Siguiendo con los niños, para evitar el “mal de ojo” o la “vista pesada” de personas o vecinos, había que colgarles un “ojo de venado” o un listón color rojo, con eso están protegidos de envidia.

Si el niño lloraba de manera inexplicable, decían que tenía “la mollera” caída y lo llevaban con una mujer que le hacía remedios caseros y santo remedio, el niño dejaba de llorar. Uno de los métodos para curar la mollera caída, es (era) sostener al niño de los pies, con la cabeza hacia abajo y golpear levemente las plantas de los pies.

La razón de la mollera caída dicen que es cuando se le retira muy rápido la mamila al niño, o bien no se tiene cuidado al cargarlo.

Para alimentarlo bien, todavía no había Gerber, no podía faltar el caldo de patitas de pollo, hígado de pollo machacado, zanahoria en puré, pobre niño, tenía que comer de acuerdo a la medida del hambre de la madre.

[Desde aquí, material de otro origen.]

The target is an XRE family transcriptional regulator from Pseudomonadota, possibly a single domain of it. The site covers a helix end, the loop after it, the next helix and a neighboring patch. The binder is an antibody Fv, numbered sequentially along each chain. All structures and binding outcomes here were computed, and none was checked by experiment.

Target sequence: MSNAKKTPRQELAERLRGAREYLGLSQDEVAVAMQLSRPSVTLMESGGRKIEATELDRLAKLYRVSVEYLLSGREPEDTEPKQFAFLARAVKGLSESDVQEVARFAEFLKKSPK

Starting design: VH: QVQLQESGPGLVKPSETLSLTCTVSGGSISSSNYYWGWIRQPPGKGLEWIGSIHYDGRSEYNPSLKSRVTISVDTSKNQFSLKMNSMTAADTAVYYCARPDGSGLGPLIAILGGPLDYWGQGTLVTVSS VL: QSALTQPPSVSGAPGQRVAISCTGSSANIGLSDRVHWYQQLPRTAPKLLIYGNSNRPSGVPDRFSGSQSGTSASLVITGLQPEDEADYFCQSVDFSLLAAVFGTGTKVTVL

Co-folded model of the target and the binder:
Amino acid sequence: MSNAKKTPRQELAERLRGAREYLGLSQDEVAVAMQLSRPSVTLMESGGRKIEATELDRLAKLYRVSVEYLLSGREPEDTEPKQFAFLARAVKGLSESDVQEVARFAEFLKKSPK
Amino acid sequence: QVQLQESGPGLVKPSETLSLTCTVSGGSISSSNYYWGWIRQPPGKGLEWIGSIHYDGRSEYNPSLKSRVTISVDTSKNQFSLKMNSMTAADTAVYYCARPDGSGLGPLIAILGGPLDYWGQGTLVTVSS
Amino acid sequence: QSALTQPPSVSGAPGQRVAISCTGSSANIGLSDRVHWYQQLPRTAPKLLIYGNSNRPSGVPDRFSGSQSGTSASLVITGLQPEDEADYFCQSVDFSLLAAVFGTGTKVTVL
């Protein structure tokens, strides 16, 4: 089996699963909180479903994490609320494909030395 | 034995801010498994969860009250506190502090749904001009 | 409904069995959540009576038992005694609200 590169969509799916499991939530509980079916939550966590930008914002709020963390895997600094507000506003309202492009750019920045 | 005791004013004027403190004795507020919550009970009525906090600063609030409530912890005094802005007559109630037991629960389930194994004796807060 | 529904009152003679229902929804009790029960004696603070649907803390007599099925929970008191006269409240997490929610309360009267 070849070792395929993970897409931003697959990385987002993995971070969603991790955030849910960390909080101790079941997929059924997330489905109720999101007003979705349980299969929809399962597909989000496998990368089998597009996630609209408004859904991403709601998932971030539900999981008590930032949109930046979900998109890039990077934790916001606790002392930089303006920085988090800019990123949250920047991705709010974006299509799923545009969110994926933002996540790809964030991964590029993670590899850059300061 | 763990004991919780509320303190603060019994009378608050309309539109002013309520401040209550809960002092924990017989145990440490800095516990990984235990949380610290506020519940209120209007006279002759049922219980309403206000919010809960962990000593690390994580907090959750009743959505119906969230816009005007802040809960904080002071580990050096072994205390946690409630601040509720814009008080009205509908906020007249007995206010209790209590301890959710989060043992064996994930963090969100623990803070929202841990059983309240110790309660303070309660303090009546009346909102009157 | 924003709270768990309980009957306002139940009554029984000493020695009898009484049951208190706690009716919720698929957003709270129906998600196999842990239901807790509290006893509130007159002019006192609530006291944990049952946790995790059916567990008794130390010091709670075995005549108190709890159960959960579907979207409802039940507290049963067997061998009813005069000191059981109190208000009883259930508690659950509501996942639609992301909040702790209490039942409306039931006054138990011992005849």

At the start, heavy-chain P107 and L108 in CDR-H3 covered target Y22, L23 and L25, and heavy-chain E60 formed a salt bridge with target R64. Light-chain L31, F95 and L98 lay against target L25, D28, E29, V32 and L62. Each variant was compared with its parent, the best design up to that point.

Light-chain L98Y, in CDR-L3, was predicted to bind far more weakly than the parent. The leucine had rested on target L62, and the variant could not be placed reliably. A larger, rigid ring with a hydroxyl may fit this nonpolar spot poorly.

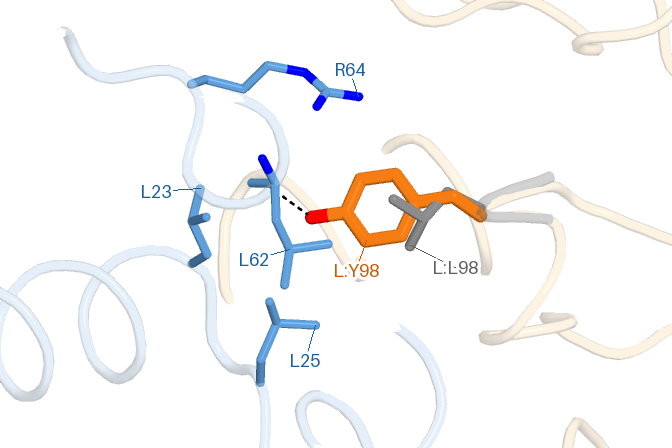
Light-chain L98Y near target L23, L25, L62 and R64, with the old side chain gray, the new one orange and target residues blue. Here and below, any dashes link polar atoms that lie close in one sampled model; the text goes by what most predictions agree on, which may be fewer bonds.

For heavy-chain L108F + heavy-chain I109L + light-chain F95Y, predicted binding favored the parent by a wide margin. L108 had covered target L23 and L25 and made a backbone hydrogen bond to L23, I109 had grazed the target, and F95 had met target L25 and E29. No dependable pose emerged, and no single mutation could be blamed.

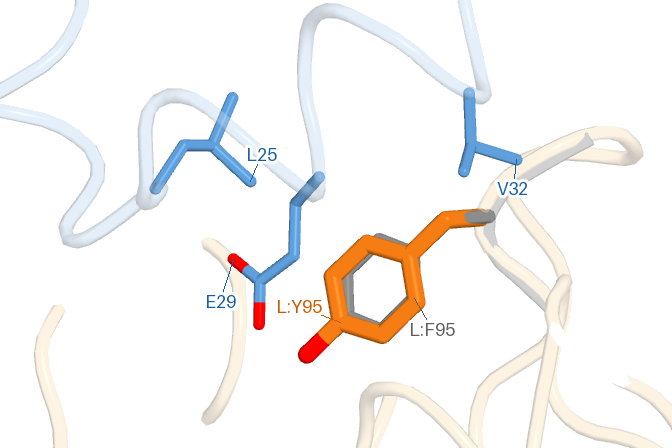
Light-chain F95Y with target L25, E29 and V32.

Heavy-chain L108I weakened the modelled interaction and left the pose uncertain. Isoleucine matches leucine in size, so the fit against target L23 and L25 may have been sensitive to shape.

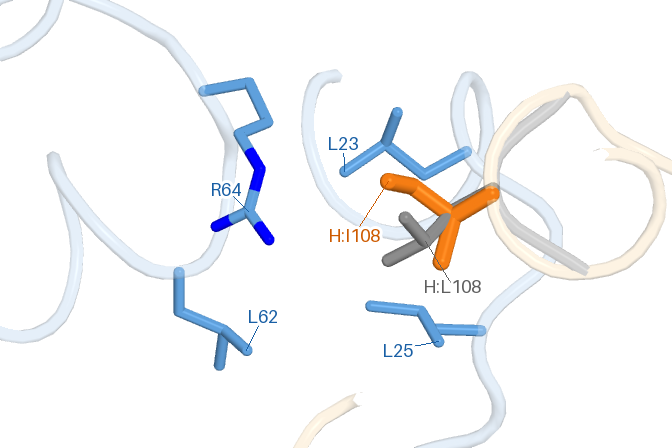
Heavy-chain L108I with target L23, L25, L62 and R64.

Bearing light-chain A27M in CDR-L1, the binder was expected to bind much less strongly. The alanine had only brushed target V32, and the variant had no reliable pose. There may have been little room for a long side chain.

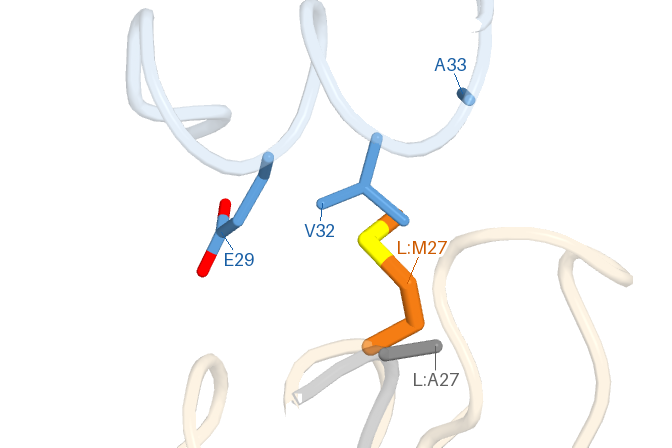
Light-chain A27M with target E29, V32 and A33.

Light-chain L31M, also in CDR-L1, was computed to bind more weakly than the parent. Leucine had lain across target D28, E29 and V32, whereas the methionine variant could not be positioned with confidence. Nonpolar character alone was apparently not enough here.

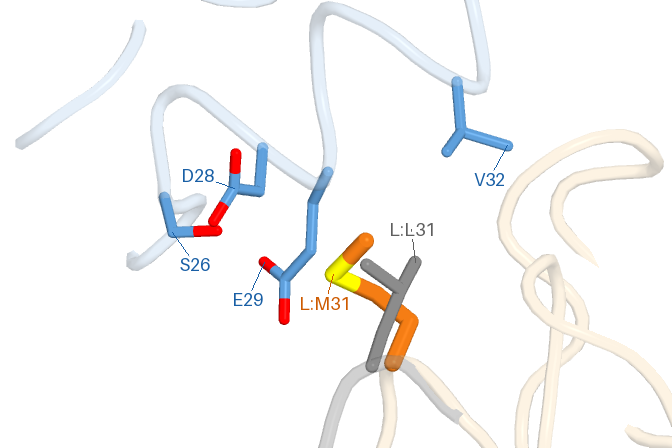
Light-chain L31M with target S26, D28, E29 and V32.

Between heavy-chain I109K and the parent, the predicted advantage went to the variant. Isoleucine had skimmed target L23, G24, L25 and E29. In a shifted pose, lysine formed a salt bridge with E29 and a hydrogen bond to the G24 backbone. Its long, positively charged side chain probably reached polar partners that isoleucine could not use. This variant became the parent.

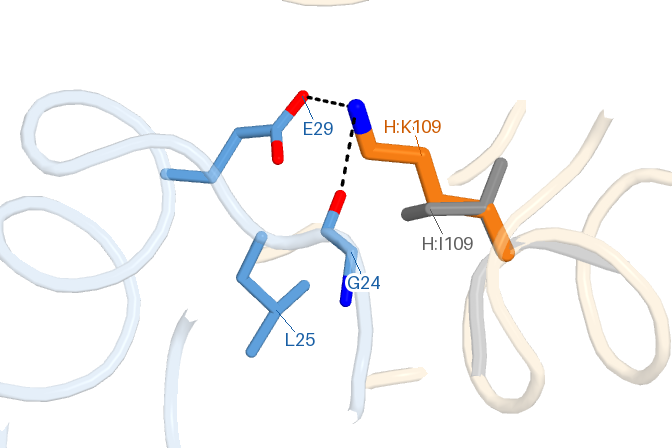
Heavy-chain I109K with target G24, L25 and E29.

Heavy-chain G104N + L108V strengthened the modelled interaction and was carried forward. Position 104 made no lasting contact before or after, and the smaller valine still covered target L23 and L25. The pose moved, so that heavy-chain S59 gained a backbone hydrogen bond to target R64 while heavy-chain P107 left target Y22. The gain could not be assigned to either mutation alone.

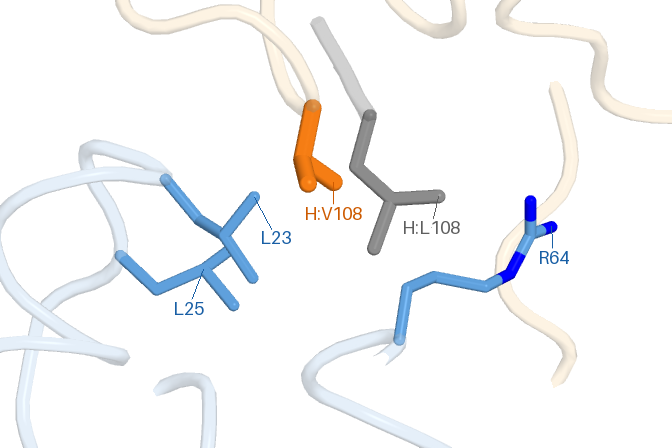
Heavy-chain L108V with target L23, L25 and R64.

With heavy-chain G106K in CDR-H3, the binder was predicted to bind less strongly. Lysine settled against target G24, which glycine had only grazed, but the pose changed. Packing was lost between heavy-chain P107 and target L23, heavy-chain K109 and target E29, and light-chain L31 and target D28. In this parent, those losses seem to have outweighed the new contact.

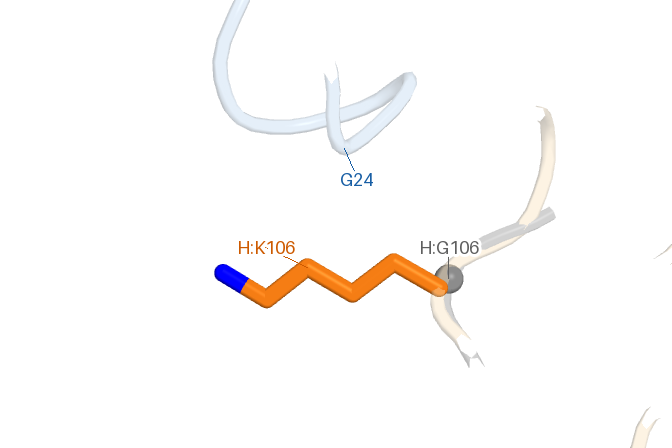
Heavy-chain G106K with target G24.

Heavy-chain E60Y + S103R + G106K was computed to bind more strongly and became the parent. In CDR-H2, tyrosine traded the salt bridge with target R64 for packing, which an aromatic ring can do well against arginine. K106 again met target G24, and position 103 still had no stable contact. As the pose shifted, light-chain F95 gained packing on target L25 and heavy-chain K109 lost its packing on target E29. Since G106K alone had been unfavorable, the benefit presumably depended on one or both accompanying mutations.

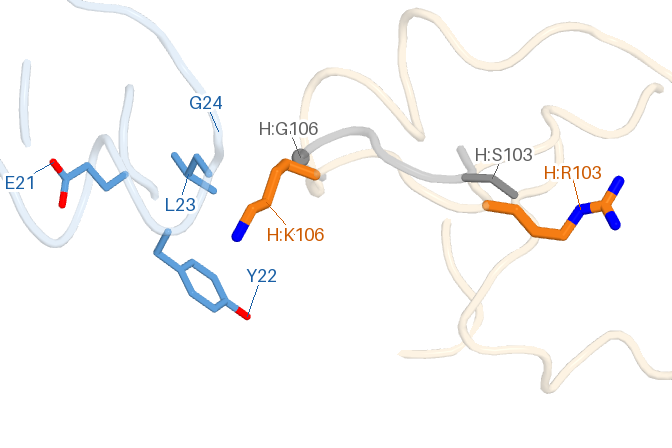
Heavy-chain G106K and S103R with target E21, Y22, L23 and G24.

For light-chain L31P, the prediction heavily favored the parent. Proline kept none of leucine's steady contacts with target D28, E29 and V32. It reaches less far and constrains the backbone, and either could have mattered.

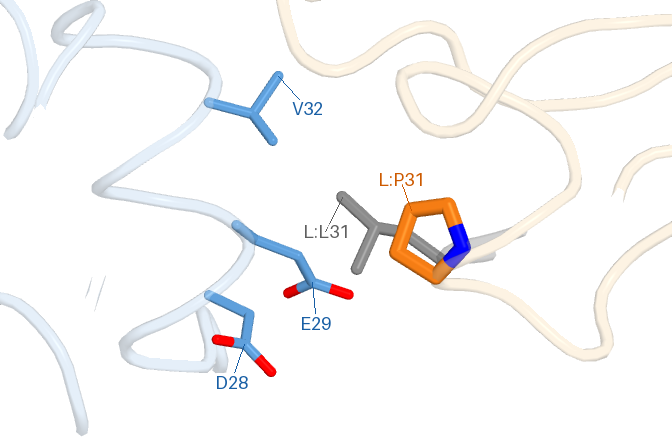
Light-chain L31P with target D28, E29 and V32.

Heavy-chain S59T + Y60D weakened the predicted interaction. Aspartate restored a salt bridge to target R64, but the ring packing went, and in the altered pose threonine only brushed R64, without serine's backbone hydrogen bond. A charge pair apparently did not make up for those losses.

Y cuando los niños estaban a punto de caminar, los asoleaban al mediodía, para que los huesos se fortalecieran. Nada se sabía de los rayos ultravioleta y del cáncer en la piel.

Cómo olvidar que cuando se asistía al cine, antes de salir, las personas mayores recomendaban a los niños que se restregaran los ojos para evitar el aire.

Y si le daba “aire”, con un ramo de ruda, de olor penetrante, la pasaban por la cabeza y los ojos y nada de ir al doctor. Los remedios caseros estaban a la orden del día, si el niño había comido afuera de escuela, jícamas, chicharrón, pepino con chile y se enfermaba del estómago, no podían faltar las purgas o té de gordolobo. O bien los tés que sabían a veneno, gelatinas y el Sidral Mundet, porque decían que era de manzana.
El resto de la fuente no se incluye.